You know a place has uplifting properties if even the most torpor-drenched poet of the 20th century found it a tonic. “We are back for 14 days in this jewel of the Channel” wrote Philip Larkin to his friend, the art historian Judy Egerton in 1963.
Larkin was a regular visitor to the bijou Channel Island of Sark with his lover Monica Jones. He adored the absence of noise and the gentle thrill of being here in one of the smallest, most unhurried islands in the British Isles.
But the writer I’m most put in mind of as I sit in the garden of the La Sablonnerie hotel and restaurant is HE Bates. Tables are set up on the springy lawn and I’m sipping a sloe gin amid tall spires of pink and purple foxgloves, drifts of ox-eye daisies, campion, cow parsley and hydrangea shrubs. All that’s missing for the perfect The Darling Buds of May feel is an appearance by a young Catherine Zeta Jones.
There’s a lush feel to Sark, all two square miles of it; positioned slightly east of Guernsey. There are no cars here, and never have been. The narrow lanes are navigated by horse and carriage, bicycle or the occasional tractor. But to get to La Sablonnnerie for a long, languorous lunch, it’s necessary to navigate the island’s most precipitous journey; crossing La Coupee.

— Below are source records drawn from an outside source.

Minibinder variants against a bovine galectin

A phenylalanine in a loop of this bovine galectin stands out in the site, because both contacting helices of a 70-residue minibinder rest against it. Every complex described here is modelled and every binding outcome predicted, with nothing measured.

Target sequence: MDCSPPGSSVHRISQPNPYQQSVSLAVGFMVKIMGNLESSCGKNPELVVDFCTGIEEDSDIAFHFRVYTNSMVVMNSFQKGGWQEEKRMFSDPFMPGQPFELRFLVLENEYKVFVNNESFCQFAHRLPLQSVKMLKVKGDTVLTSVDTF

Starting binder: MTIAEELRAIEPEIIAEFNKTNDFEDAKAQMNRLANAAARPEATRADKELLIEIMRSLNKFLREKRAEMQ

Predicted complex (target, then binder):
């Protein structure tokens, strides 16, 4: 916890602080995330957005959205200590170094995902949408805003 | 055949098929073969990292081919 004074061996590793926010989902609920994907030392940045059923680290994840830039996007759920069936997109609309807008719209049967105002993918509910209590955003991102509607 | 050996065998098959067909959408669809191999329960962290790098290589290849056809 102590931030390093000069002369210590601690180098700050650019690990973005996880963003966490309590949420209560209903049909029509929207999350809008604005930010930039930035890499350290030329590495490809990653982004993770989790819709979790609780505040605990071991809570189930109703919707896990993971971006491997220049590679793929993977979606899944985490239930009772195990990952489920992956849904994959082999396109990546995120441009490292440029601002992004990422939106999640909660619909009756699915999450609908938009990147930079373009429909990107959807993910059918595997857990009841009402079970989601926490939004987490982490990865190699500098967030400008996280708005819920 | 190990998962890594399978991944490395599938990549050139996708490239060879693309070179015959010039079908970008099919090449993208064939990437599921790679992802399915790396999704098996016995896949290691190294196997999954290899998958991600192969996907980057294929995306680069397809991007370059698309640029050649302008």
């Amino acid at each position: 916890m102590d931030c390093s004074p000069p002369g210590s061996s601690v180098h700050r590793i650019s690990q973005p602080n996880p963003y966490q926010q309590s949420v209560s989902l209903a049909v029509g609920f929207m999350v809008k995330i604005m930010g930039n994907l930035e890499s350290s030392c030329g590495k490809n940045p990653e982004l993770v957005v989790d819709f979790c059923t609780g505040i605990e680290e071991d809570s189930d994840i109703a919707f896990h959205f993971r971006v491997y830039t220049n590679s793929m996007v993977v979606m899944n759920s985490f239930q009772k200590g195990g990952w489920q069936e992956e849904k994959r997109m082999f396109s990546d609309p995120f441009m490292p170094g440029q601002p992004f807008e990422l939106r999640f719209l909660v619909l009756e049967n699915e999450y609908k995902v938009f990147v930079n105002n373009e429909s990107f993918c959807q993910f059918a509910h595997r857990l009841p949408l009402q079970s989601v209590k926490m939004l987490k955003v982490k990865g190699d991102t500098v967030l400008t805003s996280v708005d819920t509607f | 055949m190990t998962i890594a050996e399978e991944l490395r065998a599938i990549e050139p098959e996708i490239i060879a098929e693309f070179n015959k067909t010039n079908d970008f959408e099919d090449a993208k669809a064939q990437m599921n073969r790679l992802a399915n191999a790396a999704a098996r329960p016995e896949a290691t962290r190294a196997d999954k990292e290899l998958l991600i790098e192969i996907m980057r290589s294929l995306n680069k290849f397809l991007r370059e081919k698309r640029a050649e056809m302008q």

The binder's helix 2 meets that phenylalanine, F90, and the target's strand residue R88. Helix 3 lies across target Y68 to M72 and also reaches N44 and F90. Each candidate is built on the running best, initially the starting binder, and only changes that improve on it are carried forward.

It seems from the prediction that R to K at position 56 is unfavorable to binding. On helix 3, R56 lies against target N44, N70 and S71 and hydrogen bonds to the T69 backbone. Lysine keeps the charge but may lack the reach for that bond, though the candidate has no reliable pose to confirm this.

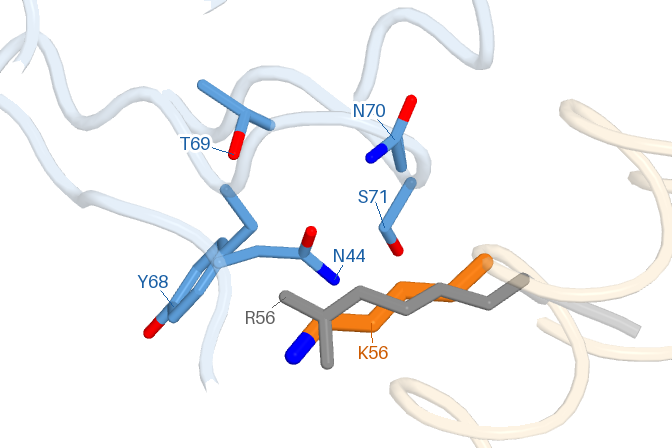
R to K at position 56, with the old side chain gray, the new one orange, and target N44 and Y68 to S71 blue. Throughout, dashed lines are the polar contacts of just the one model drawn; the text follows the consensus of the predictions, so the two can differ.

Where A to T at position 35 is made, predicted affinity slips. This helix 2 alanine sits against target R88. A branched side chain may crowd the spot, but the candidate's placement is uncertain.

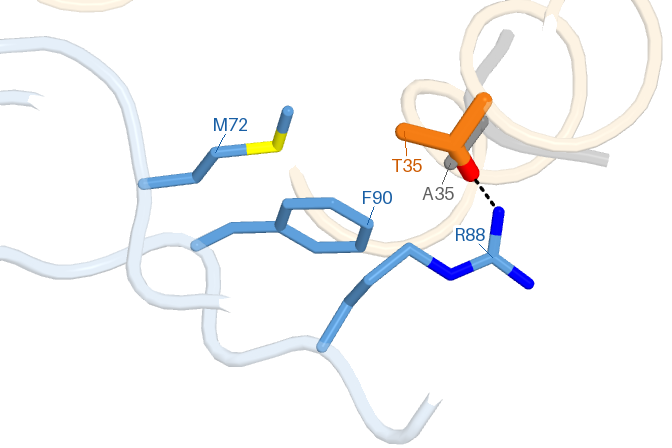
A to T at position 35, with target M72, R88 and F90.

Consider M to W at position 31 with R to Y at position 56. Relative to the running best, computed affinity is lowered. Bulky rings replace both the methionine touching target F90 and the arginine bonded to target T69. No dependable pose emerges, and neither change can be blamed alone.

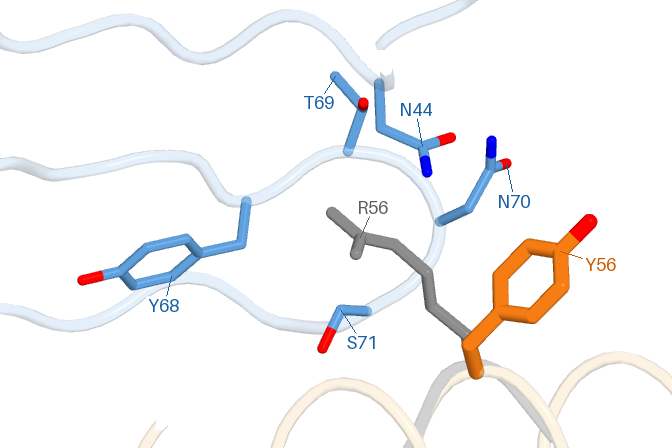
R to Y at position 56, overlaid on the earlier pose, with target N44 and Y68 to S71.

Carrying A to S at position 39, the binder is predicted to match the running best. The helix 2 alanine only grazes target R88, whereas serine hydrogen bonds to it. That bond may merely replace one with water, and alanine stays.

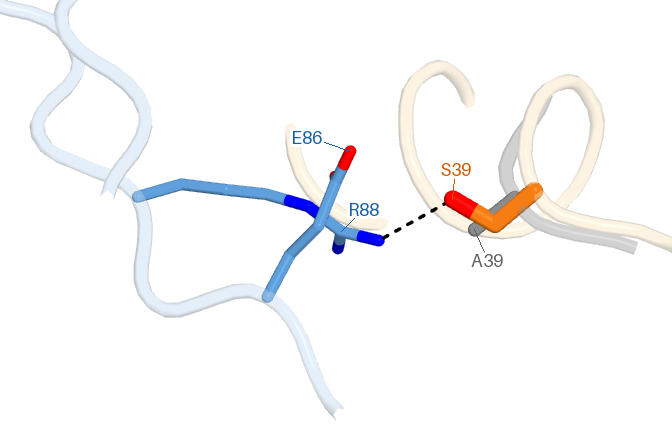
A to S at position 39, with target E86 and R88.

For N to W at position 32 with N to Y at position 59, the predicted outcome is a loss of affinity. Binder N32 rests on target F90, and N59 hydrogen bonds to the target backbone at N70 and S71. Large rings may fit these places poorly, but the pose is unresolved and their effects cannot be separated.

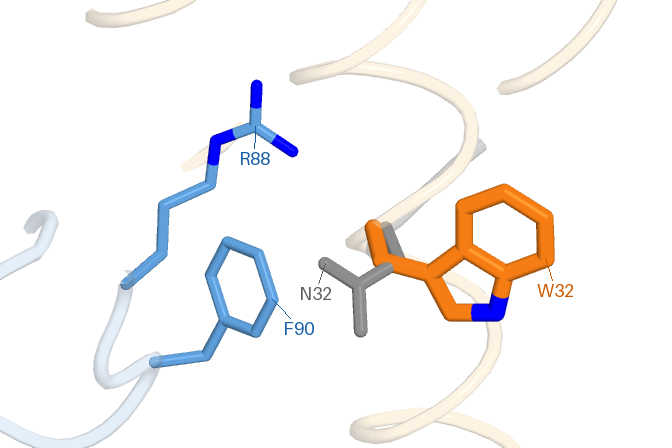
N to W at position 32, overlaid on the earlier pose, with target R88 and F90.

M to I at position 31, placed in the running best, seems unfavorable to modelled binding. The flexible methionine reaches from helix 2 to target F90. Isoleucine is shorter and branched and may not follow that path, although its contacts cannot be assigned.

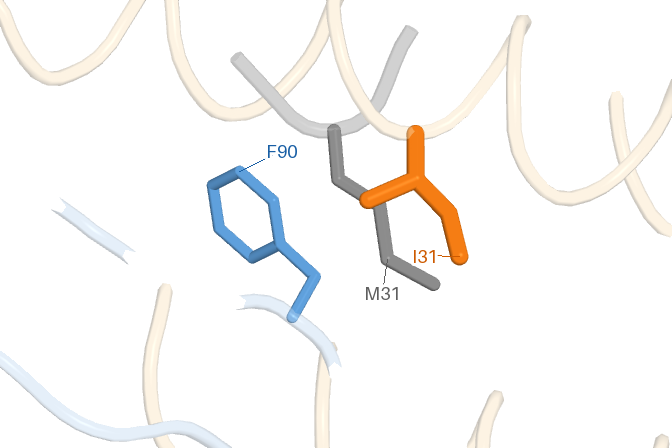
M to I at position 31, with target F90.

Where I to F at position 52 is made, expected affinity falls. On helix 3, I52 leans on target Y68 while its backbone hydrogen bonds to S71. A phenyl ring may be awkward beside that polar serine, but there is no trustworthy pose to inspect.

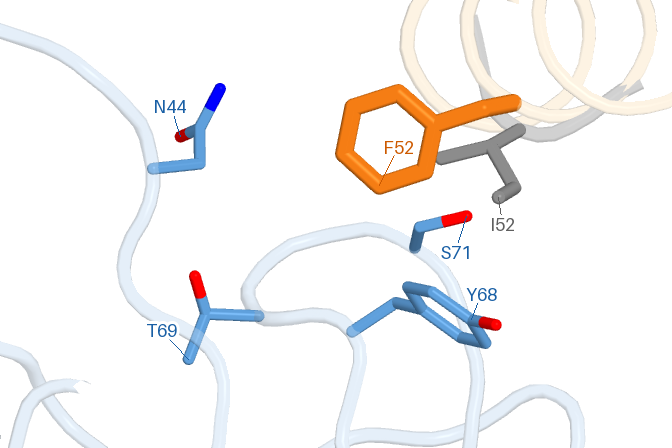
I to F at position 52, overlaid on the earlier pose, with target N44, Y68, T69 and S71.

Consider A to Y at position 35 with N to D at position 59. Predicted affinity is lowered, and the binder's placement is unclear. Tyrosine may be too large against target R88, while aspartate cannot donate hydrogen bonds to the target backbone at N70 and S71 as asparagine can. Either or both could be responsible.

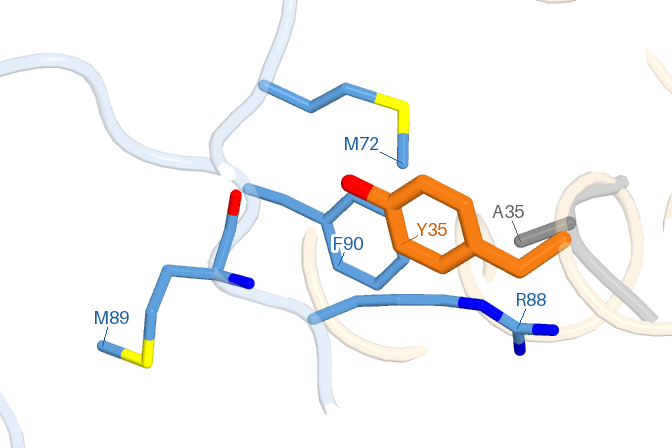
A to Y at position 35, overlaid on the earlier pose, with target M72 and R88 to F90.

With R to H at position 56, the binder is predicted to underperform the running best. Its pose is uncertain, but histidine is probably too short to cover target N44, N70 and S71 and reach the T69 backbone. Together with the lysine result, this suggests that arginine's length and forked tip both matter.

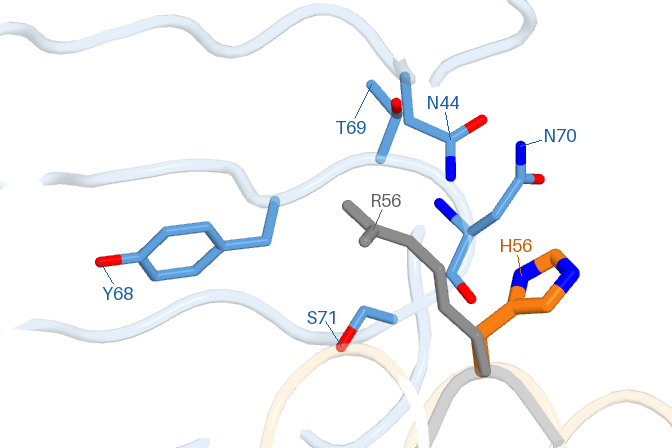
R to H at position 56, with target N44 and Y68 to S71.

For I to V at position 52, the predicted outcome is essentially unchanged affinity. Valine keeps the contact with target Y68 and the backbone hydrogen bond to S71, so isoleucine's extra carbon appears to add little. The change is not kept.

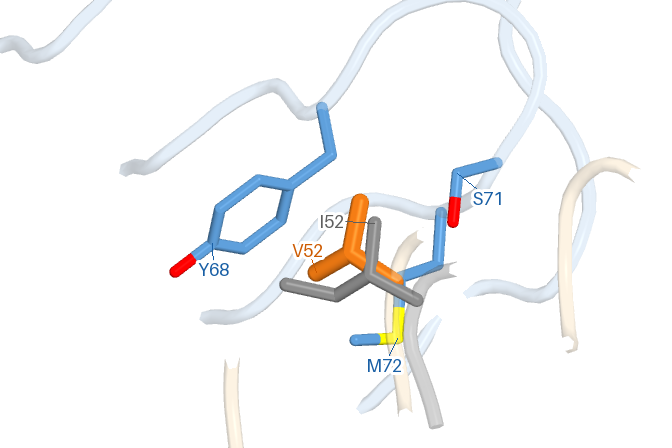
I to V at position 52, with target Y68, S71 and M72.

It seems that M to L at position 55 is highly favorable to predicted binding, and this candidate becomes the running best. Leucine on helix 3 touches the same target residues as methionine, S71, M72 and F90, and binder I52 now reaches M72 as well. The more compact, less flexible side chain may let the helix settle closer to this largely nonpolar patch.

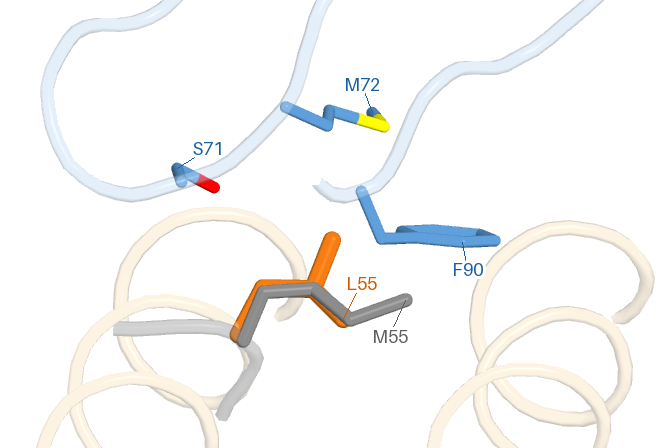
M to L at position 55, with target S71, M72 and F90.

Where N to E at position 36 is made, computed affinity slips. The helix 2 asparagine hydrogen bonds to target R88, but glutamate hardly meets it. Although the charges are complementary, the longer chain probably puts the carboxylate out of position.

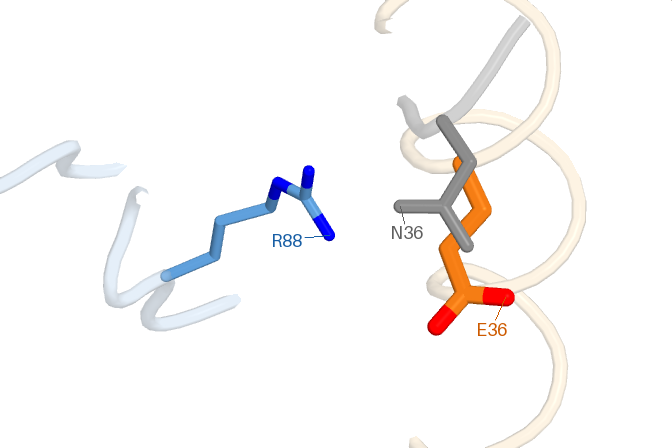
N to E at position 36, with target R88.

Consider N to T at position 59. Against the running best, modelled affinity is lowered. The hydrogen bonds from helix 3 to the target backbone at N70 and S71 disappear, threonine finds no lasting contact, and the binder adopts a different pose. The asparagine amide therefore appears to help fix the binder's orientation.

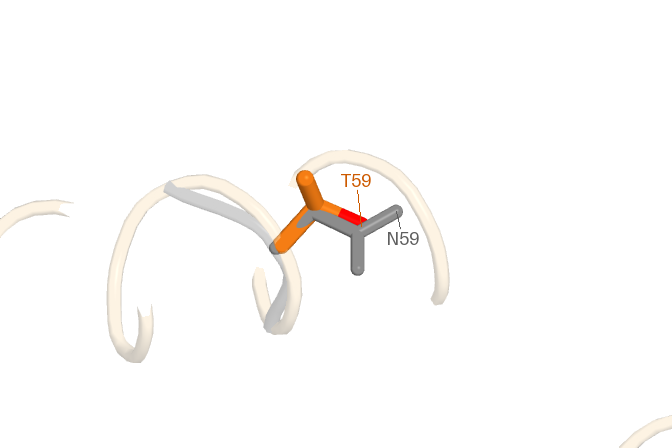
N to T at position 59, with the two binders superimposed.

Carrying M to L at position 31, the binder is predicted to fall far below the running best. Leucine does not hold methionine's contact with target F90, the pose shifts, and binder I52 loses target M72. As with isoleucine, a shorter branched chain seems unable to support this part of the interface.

This is the high and narrow neck of land between Sark and the peninsula of Little Sark. In places, it’s barely three metres wide, with precipitous drops on both sides. Before the war (when the Channel Islands were occupied by the Nazis) it was necessary to crawl across on your hands and knees in windy weather. But, in 1945, German prisoners of war built a concrete pathway; for which I am exceptionally grateful as my bicycle and I wobble across.

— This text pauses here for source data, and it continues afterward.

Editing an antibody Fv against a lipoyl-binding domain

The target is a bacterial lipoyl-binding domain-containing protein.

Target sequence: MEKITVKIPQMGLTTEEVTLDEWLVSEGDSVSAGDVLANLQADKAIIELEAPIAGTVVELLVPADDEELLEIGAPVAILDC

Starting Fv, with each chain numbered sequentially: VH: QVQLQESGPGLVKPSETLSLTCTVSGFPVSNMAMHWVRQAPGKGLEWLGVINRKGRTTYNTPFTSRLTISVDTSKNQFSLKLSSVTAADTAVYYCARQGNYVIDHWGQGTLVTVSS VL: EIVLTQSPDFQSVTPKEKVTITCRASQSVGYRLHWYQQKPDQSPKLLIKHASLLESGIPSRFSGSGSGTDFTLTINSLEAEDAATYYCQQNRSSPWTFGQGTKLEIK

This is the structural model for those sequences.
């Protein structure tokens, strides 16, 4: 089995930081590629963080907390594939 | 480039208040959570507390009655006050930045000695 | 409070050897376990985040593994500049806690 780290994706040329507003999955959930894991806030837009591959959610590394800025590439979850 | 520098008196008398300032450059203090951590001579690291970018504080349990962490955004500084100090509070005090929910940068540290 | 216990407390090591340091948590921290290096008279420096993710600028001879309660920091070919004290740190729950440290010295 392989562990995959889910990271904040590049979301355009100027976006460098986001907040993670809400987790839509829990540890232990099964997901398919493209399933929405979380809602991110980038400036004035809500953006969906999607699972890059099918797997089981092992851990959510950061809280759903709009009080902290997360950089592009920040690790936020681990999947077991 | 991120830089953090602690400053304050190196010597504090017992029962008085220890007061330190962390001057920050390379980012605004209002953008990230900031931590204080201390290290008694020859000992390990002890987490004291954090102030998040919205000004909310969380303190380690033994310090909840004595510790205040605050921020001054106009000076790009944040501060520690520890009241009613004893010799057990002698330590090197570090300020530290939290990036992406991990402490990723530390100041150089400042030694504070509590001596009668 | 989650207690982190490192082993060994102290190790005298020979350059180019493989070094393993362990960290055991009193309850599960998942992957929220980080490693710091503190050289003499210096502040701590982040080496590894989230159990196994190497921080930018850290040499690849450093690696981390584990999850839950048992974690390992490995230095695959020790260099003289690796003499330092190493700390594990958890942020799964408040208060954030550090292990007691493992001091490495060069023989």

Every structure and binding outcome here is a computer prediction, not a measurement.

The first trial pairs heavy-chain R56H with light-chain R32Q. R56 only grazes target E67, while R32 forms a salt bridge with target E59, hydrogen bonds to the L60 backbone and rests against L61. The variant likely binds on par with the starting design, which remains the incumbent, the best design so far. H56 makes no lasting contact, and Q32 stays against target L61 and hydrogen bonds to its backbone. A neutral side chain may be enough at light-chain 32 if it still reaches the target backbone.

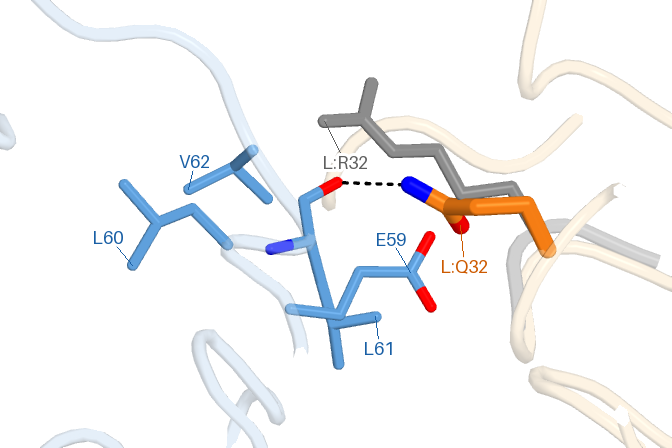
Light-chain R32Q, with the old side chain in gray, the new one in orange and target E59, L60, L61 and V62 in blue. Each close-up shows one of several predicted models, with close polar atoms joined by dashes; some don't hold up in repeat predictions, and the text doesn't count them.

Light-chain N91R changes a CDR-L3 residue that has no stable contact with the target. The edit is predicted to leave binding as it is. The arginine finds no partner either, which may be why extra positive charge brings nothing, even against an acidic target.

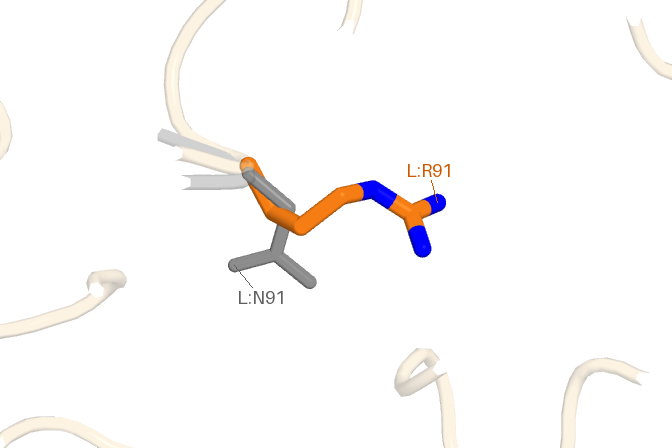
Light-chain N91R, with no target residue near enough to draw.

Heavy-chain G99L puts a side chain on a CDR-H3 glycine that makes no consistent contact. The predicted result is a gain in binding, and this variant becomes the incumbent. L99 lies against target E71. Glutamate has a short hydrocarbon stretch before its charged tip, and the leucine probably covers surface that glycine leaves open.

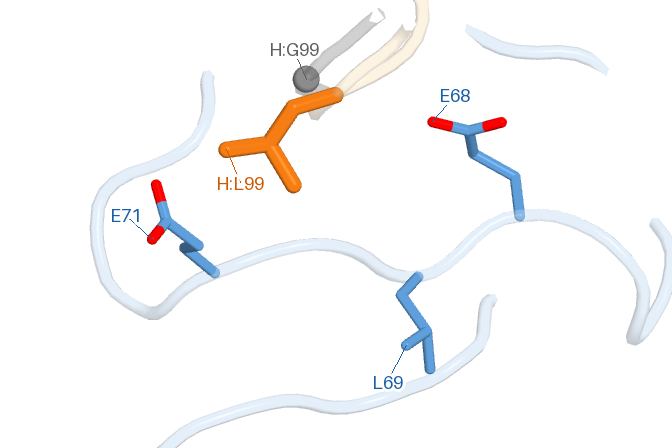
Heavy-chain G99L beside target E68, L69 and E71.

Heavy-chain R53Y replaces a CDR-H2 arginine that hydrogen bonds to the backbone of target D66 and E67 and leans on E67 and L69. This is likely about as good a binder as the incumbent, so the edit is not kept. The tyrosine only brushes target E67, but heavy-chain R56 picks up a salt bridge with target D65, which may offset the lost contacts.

Away from La Coupee, the only high drama on Sark in recent years has been of a political persuasion. The island, which isn’t part of the United Kingdom, was run on a medieval feudal system for centuries, where only landowners got a vote, with the privilege being handed down the generations. The hereditary system was finally replaced in 2008 with democracy, but there are still atavistic quirks; Sark’s Seigneur (head of state) is the only person entitled to keep doves and unspayed female dogs on the island.